# Work item
While reading the listing below, count how many lines hold the word "minibinder", and answer with the number only.

# Input for this task
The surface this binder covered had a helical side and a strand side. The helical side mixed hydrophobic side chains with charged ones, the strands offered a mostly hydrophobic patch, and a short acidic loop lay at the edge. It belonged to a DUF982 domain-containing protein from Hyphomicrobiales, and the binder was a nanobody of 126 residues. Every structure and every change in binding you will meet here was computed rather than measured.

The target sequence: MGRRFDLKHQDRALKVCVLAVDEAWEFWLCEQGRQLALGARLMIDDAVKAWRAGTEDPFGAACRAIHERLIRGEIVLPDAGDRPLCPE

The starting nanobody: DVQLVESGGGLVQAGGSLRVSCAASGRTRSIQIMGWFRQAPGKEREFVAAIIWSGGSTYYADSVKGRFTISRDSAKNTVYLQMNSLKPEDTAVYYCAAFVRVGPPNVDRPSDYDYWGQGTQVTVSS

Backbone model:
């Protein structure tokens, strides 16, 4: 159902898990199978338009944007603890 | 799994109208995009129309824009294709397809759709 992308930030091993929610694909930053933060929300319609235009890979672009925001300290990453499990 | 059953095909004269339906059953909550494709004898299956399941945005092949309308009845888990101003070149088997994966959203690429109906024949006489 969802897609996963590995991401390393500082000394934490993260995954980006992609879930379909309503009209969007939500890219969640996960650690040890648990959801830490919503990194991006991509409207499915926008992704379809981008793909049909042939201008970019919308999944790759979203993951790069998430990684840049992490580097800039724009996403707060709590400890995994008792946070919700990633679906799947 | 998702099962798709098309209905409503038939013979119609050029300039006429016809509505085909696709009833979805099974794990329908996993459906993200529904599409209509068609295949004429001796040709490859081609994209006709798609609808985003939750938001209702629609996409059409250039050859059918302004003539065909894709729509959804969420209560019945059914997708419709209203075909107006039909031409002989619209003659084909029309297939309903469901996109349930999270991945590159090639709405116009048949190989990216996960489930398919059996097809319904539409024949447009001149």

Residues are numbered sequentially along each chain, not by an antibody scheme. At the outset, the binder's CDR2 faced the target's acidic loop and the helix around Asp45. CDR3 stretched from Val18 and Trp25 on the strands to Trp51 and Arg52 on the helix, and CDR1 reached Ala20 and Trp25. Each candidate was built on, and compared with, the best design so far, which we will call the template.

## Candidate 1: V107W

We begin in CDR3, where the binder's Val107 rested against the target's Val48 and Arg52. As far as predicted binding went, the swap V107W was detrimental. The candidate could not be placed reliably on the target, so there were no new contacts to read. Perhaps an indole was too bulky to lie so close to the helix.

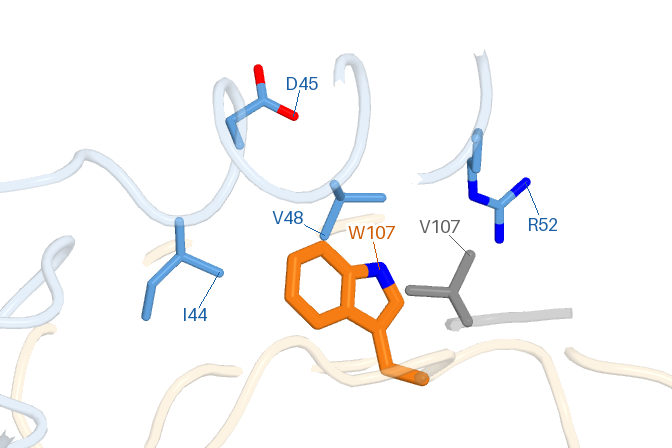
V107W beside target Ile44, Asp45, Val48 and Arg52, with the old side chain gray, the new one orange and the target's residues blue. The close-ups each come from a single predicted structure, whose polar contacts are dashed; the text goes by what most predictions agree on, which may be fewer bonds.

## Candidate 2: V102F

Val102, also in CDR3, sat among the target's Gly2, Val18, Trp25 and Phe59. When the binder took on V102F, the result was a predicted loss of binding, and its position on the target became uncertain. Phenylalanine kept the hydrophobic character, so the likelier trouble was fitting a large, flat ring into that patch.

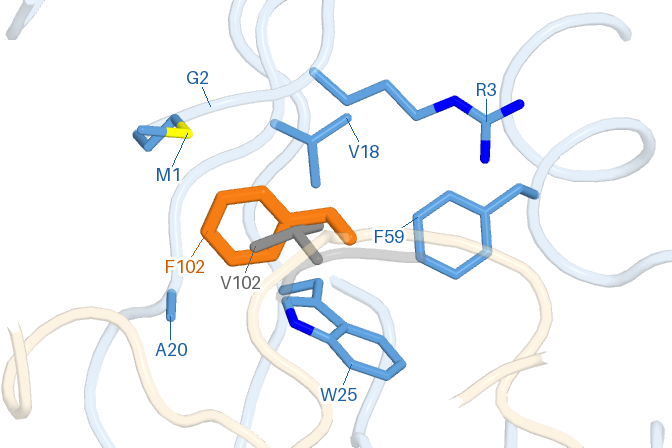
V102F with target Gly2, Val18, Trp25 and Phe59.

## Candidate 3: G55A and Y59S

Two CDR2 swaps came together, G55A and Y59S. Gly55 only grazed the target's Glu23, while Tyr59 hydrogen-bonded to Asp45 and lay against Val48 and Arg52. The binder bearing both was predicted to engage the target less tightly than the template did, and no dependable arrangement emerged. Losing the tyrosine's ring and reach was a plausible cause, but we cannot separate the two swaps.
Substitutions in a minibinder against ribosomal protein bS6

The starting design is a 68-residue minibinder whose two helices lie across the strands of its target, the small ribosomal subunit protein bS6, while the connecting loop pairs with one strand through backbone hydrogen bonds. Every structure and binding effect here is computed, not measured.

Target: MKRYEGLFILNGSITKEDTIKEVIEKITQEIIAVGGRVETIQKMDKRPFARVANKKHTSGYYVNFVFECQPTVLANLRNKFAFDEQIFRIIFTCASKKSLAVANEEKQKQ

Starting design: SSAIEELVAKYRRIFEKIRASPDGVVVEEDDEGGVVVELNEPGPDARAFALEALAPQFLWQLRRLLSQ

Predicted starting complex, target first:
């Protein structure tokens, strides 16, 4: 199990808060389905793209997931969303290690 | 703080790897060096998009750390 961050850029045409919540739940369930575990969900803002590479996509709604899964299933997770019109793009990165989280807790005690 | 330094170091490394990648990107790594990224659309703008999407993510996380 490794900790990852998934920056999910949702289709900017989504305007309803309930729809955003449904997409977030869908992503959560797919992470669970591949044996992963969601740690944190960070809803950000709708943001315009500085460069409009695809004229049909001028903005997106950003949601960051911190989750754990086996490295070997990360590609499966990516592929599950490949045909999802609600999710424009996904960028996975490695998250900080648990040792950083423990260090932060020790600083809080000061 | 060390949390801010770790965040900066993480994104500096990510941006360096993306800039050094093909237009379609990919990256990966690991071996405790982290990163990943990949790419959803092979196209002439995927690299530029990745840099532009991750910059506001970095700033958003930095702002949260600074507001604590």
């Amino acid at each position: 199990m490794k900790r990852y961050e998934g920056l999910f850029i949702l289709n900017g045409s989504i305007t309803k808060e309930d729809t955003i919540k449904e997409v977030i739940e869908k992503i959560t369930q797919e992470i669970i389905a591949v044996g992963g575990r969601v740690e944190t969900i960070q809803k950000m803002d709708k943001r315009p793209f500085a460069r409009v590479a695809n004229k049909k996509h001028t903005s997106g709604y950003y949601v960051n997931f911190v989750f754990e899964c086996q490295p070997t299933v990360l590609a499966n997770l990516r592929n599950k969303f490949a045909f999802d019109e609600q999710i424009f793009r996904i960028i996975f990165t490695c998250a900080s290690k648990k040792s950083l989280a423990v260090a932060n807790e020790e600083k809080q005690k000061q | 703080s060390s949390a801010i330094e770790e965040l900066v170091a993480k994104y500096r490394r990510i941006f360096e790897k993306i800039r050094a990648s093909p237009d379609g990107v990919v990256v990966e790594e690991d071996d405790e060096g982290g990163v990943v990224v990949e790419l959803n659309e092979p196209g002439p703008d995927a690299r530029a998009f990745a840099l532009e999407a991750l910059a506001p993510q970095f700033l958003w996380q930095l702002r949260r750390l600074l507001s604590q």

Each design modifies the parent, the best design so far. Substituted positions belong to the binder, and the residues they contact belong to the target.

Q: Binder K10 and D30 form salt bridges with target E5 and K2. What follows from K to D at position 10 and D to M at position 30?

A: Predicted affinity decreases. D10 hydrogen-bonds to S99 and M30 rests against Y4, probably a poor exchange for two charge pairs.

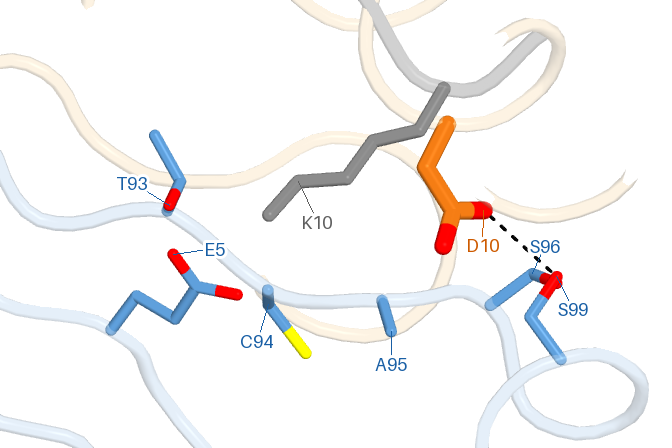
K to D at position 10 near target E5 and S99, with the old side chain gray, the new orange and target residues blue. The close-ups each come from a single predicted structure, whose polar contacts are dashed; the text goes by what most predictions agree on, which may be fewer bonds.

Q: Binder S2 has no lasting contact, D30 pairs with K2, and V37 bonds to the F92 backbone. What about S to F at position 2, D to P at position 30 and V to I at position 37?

# Response to the task
2